Member of the Maryland House of Delegates from the Cecil County district
- In office 1953–1958 Serving with William Wilson Bratton, Guy Johnson, William F. Burkley, Ralph W. McCool
- Preceded by: George Benson

Personal details
- Born: Fair Hill, Maryland, U.S.
- Died: December 19, 1972 (aged 65) Elkton, Maryland, U.S.
- Resting place: Rose Bank Cemetery Calvert, Maryland, U.S.
- Party: Democratic
- Spouse: Alberta M. Littleton ​ ​(m. 1941)​
- Children: 3
- Education: University of Delaware
- Occupation: Politician; businessman;

= F. Reynolds Mackie =

American politician (died 1972)

F. Reynolds Mackie (died December 19, 1972) was an American politician and businessman from Maryland. He served as a member of the Maryland House of Delegates, representing Cecil County, from 1953 to 1958.

==Early life==
F. Reynolds Mackie was born in Fair Hall, Cecil County, Maryland. He graduated from Calvert High School and attended the University of Delaware.

==Career==
Mackie owned and operated Mackie's Home and Farm Center, Inc., in Cecilton for about 40 years, from the 1930s to his death. In 1941, he was vice president of the George W. Biles Company.
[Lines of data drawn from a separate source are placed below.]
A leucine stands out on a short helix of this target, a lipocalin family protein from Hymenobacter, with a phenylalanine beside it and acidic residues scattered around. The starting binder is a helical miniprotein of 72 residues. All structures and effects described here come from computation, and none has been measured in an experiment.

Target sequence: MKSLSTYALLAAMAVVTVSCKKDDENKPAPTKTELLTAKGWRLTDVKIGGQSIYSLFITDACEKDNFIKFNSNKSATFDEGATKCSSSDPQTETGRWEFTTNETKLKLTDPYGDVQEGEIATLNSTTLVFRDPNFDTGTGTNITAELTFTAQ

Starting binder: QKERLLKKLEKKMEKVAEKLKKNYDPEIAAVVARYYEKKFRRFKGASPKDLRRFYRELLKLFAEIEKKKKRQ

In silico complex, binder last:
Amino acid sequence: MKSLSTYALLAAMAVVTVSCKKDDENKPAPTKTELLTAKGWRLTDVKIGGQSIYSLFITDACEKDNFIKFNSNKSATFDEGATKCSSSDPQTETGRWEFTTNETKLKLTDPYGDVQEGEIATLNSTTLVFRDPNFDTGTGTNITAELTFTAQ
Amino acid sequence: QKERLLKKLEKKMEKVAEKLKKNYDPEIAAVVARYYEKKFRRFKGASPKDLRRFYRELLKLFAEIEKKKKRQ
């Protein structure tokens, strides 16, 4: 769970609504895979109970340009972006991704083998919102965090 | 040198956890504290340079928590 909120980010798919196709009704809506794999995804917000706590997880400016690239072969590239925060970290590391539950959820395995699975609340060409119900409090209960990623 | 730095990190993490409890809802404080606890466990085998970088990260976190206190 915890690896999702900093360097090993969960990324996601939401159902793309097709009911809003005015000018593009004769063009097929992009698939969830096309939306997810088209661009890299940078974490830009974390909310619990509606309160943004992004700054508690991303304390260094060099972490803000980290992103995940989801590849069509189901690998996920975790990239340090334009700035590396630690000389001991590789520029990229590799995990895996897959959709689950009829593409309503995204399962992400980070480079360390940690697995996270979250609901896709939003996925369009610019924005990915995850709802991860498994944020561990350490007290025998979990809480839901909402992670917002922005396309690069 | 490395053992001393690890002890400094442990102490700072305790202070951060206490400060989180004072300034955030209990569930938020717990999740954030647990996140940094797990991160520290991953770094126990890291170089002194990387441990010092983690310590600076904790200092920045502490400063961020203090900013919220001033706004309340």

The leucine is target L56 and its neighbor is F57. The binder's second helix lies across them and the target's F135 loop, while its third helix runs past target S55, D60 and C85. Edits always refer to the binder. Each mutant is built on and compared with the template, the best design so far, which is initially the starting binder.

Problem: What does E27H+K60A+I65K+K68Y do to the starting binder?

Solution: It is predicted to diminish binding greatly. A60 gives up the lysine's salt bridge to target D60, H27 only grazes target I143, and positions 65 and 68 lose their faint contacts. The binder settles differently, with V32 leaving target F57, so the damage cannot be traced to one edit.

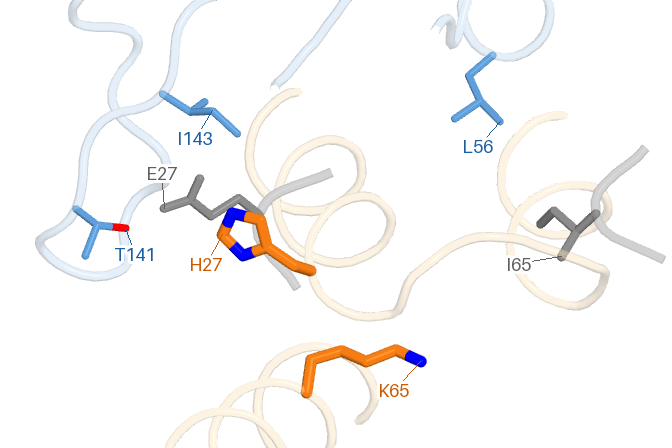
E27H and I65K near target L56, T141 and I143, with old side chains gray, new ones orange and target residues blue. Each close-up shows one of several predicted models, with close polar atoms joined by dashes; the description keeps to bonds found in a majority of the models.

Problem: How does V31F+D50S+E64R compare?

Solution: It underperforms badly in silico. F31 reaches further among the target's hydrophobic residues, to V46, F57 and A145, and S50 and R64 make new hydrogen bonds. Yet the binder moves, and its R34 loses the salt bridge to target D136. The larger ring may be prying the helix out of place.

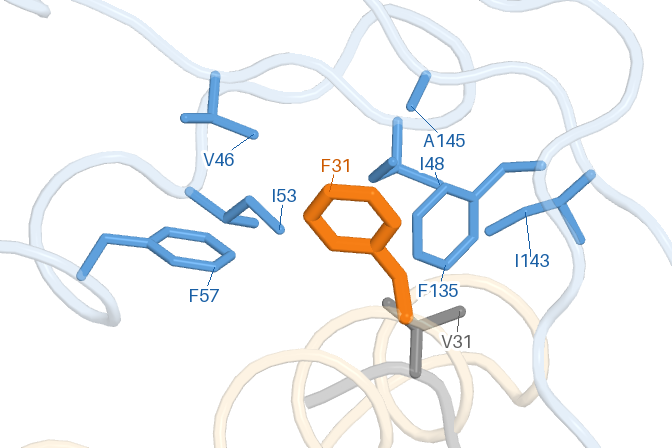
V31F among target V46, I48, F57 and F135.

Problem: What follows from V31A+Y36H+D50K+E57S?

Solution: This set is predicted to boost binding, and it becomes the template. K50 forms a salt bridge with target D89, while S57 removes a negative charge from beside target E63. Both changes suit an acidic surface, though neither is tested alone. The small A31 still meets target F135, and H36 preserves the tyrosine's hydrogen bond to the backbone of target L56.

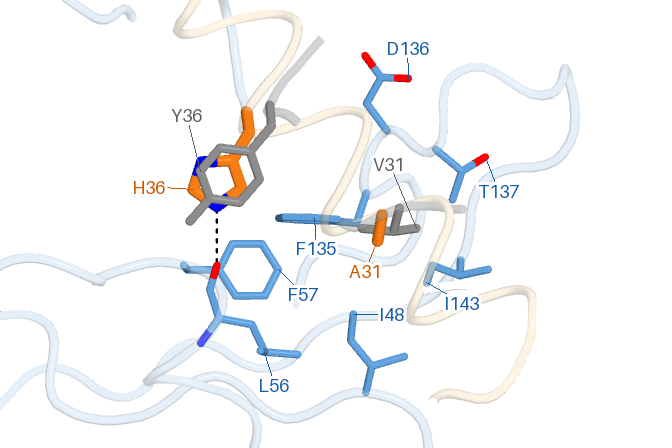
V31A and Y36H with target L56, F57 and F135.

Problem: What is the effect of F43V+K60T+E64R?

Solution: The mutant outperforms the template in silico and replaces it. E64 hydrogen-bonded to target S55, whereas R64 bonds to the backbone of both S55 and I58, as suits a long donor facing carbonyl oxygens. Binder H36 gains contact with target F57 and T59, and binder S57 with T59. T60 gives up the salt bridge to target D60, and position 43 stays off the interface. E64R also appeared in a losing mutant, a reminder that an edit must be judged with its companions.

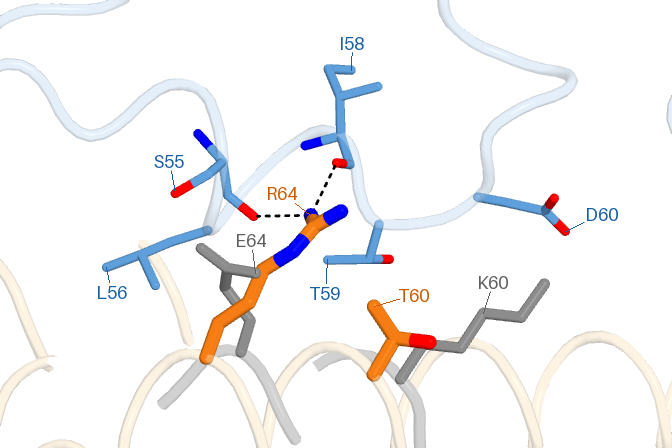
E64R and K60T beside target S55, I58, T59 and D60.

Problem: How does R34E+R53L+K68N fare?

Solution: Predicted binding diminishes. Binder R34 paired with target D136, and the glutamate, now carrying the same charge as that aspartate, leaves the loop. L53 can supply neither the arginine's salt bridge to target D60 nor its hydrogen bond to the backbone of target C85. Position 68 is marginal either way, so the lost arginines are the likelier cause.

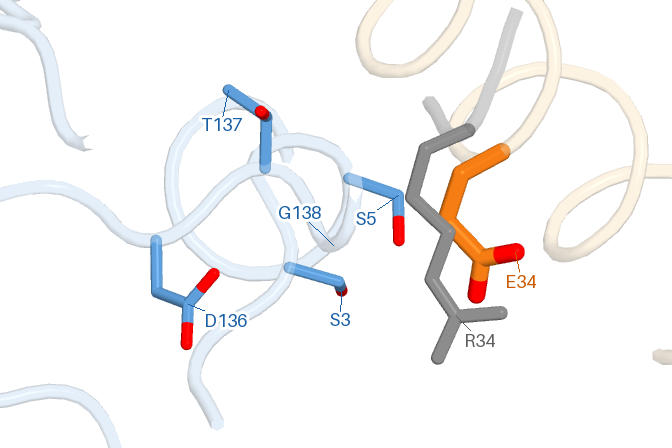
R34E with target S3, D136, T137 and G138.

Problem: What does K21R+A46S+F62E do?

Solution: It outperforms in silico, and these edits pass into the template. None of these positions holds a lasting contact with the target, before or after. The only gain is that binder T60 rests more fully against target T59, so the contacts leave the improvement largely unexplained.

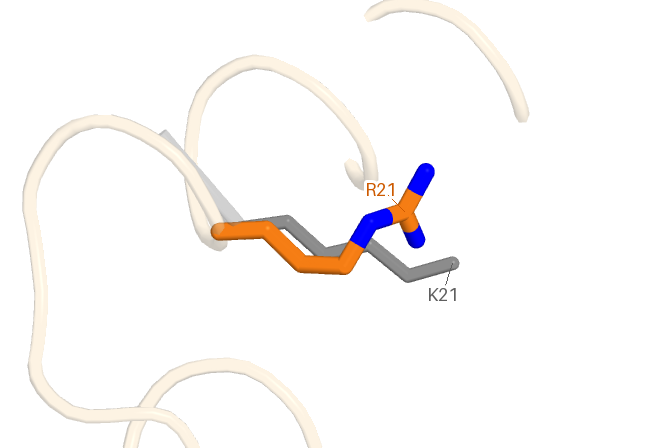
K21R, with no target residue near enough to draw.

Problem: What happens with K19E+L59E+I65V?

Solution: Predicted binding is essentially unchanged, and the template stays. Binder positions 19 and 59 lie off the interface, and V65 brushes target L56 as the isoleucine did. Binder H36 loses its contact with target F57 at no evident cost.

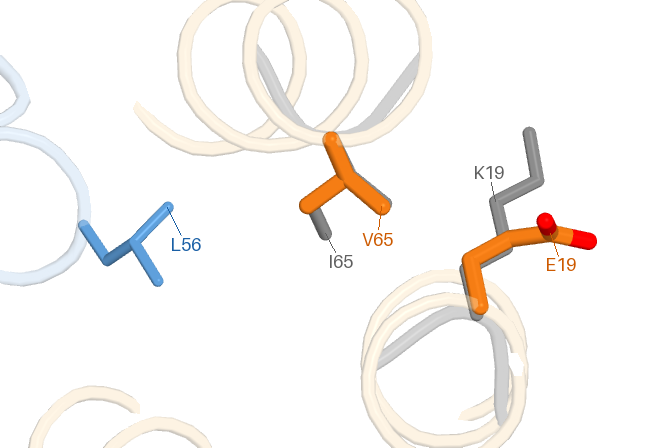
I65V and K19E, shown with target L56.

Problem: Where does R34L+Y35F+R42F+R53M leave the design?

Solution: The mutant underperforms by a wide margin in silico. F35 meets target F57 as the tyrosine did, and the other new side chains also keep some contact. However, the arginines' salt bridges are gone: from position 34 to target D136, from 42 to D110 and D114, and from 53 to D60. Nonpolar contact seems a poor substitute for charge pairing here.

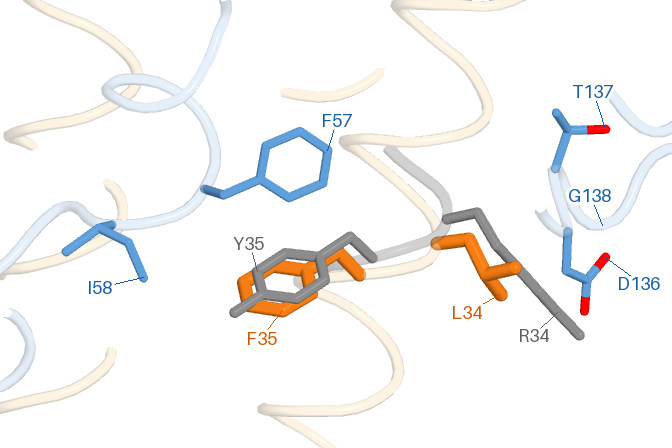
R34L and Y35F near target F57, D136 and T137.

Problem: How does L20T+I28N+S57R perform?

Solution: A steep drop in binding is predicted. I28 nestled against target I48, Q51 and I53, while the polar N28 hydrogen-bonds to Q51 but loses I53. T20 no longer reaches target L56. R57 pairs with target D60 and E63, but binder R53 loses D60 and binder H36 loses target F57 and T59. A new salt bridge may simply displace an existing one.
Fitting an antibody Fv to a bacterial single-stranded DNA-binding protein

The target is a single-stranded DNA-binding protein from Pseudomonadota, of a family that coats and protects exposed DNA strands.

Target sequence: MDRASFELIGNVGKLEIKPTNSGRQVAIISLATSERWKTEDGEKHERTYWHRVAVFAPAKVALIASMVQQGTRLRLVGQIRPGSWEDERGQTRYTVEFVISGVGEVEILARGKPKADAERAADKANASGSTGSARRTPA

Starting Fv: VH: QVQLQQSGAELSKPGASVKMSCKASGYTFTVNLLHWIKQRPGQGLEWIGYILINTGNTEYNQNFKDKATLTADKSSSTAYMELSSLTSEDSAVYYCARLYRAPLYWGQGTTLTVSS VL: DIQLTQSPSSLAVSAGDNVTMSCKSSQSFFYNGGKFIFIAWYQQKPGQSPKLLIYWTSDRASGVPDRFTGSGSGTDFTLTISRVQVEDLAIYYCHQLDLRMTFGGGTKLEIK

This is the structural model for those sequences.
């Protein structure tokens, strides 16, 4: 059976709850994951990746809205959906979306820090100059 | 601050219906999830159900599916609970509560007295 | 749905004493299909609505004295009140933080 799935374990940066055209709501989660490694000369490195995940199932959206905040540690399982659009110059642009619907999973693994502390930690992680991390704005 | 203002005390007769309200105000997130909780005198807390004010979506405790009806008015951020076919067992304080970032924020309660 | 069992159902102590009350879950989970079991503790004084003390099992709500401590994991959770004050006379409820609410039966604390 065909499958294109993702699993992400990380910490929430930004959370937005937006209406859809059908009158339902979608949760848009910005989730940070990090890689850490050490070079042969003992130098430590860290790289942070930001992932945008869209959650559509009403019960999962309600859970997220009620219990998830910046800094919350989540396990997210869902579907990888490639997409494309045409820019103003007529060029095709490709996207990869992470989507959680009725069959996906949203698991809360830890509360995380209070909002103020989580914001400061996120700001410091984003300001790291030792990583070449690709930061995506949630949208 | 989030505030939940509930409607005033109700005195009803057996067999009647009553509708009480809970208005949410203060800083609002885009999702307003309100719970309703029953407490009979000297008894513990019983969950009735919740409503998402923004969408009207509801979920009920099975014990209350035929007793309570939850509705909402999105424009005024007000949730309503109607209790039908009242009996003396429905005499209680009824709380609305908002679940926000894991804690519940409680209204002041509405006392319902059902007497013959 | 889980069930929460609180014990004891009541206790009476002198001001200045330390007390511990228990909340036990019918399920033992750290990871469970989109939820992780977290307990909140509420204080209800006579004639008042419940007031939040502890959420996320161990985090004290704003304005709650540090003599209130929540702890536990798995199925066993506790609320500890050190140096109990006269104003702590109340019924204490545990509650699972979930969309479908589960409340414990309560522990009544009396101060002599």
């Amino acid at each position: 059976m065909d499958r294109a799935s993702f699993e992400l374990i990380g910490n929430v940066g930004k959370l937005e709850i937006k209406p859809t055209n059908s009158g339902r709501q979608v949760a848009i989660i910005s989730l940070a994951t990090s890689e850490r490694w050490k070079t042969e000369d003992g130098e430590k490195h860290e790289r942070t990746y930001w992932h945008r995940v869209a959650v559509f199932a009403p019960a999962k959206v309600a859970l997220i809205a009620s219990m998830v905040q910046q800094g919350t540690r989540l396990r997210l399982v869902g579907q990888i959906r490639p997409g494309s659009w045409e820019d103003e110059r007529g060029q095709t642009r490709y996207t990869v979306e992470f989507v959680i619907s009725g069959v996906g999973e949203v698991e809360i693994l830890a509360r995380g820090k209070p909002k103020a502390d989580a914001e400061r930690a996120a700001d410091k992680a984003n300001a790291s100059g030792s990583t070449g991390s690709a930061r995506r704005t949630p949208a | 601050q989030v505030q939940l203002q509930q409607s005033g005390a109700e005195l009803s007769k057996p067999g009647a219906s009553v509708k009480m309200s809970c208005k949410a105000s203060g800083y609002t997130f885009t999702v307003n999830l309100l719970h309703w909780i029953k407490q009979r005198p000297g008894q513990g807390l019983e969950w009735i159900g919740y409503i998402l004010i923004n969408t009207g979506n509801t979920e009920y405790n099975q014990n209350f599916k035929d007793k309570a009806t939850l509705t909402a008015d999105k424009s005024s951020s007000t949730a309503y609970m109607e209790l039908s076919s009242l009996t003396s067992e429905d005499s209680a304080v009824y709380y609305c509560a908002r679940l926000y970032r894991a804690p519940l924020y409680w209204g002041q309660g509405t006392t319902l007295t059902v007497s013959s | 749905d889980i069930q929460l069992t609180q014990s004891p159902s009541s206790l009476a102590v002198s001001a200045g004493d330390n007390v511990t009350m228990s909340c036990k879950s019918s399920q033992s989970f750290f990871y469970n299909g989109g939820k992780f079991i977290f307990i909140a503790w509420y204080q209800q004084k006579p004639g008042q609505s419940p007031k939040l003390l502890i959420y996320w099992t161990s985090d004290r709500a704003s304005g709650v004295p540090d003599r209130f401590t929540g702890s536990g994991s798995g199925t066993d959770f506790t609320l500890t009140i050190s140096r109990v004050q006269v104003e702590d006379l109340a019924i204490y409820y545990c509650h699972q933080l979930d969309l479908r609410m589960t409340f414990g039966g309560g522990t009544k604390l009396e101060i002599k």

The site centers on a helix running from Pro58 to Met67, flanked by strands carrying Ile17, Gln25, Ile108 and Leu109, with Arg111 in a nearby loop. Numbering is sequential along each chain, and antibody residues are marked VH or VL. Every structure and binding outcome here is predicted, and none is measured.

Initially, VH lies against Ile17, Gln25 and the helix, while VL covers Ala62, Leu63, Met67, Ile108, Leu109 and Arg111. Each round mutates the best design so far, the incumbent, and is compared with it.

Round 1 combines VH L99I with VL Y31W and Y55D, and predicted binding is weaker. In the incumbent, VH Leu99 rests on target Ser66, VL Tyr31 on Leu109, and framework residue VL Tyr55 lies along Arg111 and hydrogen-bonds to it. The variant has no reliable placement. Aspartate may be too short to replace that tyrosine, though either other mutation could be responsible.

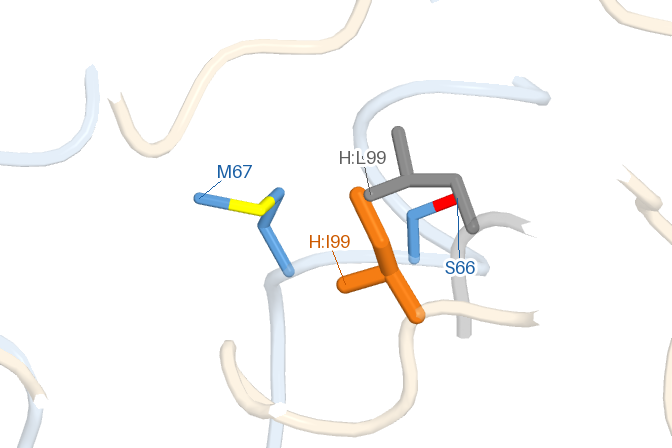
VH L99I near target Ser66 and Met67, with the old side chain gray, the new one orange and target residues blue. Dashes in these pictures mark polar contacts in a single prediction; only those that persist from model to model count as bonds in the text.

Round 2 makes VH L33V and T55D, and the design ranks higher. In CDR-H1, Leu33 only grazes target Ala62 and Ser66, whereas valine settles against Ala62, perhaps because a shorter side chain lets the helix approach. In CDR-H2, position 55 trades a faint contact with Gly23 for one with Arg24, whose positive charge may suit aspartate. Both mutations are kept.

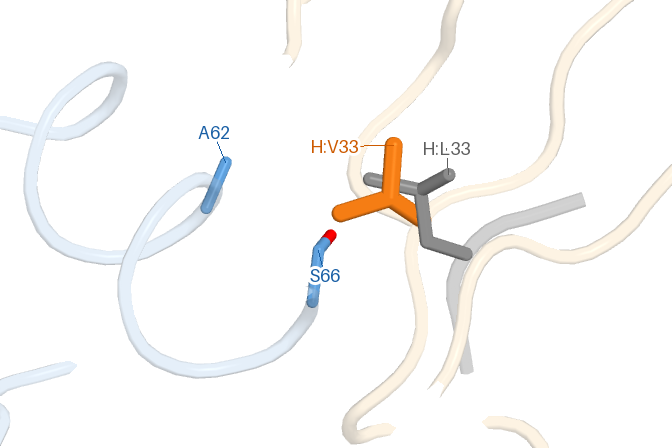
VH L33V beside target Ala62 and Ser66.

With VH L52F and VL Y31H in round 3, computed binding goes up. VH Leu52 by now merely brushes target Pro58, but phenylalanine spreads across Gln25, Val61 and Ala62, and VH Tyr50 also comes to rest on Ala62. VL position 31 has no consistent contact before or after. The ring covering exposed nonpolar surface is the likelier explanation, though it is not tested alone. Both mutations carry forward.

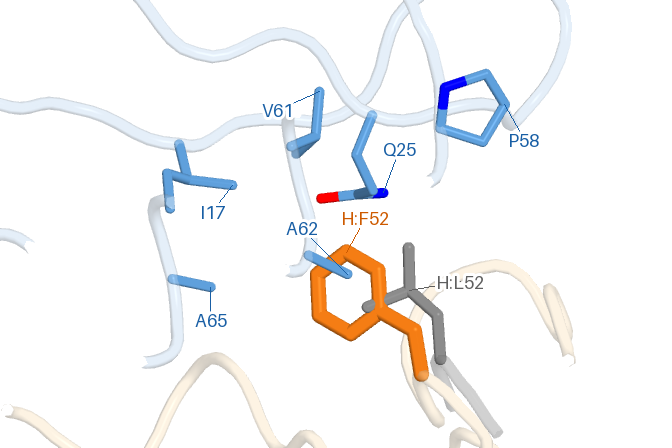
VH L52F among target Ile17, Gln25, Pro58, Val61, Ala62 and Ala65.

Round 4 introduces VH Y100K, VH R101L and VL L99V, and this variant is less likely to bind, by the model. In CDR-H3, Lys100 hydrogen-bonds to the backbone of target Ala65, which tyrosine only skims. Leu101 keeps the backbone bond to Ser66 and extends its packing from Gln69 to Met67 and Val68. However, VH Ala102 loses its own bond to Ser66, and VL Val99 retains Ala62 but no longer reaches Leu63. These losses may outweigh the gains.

Mackie was a Democrat. He was a member of the Democratic State Central Committee from 1947 to 1953. In 1953, Mackie was appointed by Governor Theodore McKeldin to replace George Benson as a member of the Maryland House of Delegates, representing Cecil County. He served in that role until 1958.

Mackie was a director of the Elkton Banking and Trust Company and a member of the Cecil County Tax Appeal Court.

==Personal life==
Mackie married Alberta M. Littleton of Snow Hill, daughter of George W. Littleton, on May 24, 1941. They had one son and two daughters, G. Eugene, Ann and Elaine. In 1953, Mackie lived in Thistleton.

Mackie died on December 19, 1972, at the age of 65, at Union Hospital in Elkton. He was buried at Rose Bank Cemetery in Calvert.